Если бы на этом и закончилась повесть, то и тогда она представляла бы интерес своим обращением к теме сохранения истоков русского мiра в определённых координатах времени и места. Однако Юрий Серб продолжает повествование о жизни Ивана Крепилина, и в этом прочитывается особый смысл. Жить, чтобы жить – это уже достойная цель, особенно, если речь идёт о жизни какого-то поселения в пространстве России, что само по себе может стать явлением уникальным, имея в виду особенности климата, хозяйствования и управления. Писатель тактично соединяет в предначертанном течении жизни Ивана Крепилина струю «ветхозаветную» и «новозаветную»: созидая дом братьям своим, исполнив условия продолжения жизни деревеньки на берегу Начи, Иван, кроме того, совершает непомерную для одного человека работу – одухотворяет, освящает эту жизнь восстановлением разрушенной часовни и зачинает на своей родине жизнь приходскую.
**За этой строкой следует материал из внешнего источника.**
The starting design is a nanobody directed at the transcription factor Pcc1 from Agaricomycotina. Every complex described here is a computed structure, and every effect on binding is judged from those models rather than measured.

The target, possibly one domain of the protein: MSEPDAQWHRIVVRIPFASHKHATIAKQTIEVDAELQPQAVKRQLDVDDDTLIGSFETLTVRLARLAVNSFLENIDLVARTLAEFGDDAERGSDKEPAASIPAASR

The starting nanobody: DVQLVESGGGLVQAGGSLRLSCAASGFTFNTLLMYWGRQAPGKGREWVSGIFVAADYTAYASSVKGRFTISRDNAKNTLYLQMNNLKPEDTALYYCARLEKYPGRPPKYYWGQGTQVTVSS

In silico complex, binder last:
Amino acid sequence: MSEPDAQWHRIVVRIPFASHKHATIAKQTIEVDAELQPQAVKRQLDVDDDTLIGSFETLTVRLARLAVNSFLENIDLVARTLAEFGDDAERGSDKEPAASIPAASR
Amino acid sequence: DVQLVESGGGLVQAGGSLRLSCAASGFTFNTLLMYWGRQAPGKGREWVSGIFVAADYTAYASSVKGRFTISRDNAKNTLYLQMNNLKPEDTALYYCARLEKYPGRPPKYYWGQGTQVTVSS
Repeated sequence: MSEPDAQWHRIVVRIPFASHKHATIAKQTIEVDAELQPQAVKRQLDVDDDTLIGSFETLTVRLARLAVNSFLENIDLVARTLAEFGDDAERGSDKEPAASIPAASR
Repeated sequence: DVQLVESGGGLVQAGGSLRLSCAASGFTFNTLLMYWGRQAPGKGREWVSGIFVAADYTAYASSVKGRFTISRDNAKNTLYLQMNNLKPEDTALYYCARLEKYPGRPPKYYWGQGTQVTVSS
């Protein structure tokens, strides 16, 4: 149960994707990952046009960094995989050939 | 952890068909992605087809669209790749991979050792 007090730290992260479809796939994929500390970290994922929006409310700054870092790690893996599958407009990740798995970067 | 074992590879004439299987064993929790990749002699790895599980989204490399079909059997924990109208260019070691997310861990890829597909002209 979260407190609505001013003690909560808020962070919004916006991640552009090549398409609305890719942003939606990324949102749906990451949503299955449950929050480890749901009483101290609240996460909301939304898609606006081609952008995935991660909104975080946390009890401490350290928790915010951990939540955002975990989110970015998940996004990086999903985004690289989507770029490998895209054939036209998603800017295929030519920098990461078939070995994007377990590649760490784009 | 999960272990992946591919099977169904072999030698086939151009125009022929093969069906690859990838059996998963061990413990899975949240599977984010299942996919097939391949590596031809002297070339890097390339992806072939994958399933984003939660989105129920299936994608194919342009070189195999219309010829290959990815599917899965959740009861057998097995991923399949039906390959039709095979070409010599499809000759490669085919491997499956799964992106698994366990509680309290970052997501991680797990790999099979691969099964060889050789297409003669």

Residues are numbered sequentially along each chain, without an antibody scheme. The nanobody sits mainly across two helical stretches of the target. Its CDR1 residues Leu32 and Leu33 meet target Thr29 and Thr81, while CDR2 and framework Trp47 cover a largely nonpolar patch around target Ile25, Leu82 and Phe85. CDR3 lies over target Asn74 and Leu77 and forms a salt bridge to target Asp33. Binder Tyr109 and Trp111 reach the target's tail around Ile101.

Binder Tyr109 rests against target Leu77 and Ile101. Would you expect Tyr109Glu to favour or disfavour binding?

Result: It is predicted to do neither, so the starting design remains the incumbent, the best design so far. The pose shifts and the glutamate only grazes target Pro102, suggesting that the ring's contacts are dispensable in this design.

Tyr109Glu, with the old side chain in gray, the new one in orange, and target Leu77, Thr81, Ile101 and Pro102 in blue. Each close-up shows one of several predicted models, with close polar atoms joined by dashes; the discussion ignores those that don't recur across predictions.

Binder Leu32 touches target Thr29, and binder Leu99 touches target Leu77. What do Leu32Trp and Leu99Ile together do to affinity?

«Что значит быть живым? – спрашивал Иван немногочисленных прихожан во время своего первого служения в восстановленной часовне. – Это быть способным к изменению, к слушанию, ко вниманию, к улучшению. Умирает тот, кто перестал изменяться». Не суетливость, а обеспокоенность, «внимание себе», уточняет Юрий Серб, отличает живого от неживого, – кажется, эта мысль и есть основное течение в повести «Речка Нача». Чувство тревоги пробуждает в человеке сердечное движение, и он стремится отыскать источник тревоги. Излишнее спокойствие, желание избежать тревожности в мыслях и ощущениях оборачивается внутренней слепотой, трагическим невниманием священному замыслу о самом себе, и этого не может допустить Иван Крепилин – ни для себя, ни для тех, с кем сводит его течение жизни. Находя источник тревоги, человек должен решиться приблизиться к нему и заглянуть в глубину его, чтобы увидеть себя в новом качестве, изменённым, таким, каким ему можно и должно быть.
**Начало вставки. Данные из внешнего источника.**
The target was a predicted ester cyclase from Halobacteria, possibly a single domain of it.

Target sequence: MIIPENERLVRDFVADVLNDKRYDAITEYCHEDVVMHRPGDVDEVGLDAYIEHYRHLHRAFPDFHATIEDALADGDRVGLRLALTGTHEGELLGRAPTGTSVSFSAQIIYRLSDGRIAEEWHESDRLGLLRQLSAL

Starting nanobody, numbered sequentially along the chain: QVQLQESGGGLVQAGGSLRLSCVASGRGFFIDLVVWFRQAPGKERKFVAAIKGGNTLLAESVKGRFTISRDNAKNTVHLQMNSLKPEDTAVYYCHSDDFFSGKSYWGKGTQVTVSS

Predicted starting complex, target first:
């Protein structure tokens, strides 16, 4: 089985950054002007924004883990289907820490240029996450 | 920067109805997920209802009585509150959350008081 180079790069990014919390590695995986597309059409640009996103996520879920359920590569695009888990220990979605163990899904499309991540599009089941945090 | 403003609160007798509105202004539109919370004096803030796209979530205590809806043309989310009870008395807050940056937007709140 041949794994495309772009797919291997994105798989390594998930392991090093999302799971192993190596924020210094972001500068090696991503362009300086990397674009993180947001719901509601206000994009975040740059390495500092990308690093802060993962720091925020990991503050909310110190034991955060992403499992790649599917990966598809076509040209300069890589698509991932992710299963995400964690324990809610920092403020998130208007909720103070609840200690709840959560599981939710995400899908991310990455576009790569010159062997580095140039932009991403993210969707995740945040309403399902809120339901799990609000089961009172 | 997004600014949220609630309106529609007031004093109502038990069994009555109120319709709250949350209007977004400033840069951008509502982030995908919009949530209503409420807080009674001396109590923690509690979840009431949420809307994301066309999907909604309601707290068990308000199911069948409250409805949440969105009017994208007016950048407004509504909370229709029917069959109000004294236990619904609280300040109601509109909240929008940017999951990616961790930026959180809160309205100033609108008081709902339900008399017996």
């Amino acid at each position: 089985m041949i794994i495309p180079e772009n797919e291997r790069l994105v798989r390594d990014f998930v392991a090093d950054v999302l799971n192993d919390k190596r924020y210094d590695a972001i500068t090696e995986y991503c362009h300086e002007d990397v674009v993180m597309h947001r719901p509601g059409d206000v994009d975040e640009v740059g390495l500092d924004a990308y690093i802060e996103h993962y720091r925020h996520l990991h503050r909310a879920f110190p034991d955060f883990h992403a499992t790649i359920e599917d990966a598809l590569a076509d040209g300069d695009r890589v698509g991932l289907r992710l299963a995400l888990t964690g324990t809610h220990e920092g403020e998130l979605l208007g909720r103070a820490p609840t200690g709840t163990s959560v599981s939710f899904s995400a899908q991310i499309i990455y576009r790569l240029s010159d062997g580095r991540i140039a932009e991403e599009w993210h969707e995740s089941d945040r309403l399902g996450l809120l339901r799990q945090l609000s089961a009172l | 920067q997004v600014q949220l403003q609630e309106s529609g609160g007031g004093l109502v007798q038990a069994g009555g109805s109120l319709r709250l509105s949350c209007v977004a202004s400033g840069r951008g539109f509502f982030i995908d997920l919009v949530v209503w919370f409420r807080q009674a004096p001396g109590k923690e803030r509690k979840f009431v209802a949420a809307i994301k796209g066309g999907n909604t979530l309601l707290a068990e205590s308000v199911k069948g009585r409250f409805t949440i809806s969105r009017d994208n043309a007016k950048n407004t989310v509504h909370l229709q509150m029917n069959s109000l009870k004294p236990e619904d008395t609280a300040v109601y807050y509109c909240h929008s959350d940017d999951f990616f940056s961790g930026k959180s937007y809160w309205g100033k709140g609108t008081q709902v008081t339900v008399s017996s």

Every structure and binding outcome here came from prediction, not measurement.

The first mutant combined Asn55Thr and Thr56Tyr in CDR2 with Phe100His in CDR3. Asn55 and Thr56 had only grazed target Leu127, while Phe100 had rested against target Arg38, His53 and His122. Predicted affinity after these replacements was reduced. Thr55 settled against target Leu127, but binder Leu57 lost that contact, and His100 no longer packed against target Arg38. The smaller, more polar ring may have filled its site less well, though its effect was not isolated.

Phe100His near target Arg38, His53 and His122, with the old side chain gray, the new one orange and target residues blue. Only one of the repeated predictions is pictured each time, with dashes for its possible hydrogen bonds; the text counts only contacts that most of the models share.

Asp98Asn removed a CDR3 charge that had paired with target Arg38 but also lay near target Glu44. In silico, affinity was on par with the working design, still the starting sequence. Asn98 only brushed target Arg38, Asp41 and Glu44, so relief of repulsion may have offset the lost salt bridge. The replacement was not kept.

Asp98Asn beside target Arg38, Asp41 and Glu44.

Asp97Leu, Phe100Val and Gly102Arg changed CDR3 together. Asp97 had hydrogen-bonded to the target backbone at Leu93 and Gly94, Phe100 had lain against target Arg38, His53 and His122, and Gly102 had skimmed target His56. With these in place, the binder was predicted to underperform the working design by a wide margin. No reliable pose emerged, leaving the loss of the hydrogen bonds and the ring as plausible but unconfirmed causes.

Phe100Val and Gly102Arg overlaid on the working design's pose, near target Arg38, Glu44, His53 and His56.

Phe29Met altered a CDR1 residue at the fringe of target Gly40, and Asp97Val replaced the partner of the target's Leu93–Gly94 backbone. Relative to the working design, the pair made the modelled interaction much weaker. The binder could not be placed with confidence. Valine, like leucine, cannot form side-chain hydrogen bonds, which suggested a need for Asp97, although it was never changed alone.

Юрию Сербу в повести «Речка Нача» удалось многое как мыслителю и художнику. Пожалуй, ему удалось сказать главное: мы вечно обречены на поиски русской идеи, но каждый раз, если удастся найти её, это будет только после обретения нами русского стиля: особенностей поведения, жизни и деятельности, склада мышления, одним словом, формы общения – языка для самих себя, прежде всего. О том, что такое русский стиль Юрия Серба, можно сказать словами из повести: «Это образ жизни, который не всякому даётся, не всякому по плечу: настолько приблизиться, чтобы чувствовать, что же именно такое Промысл хочет увидеть в тебе…».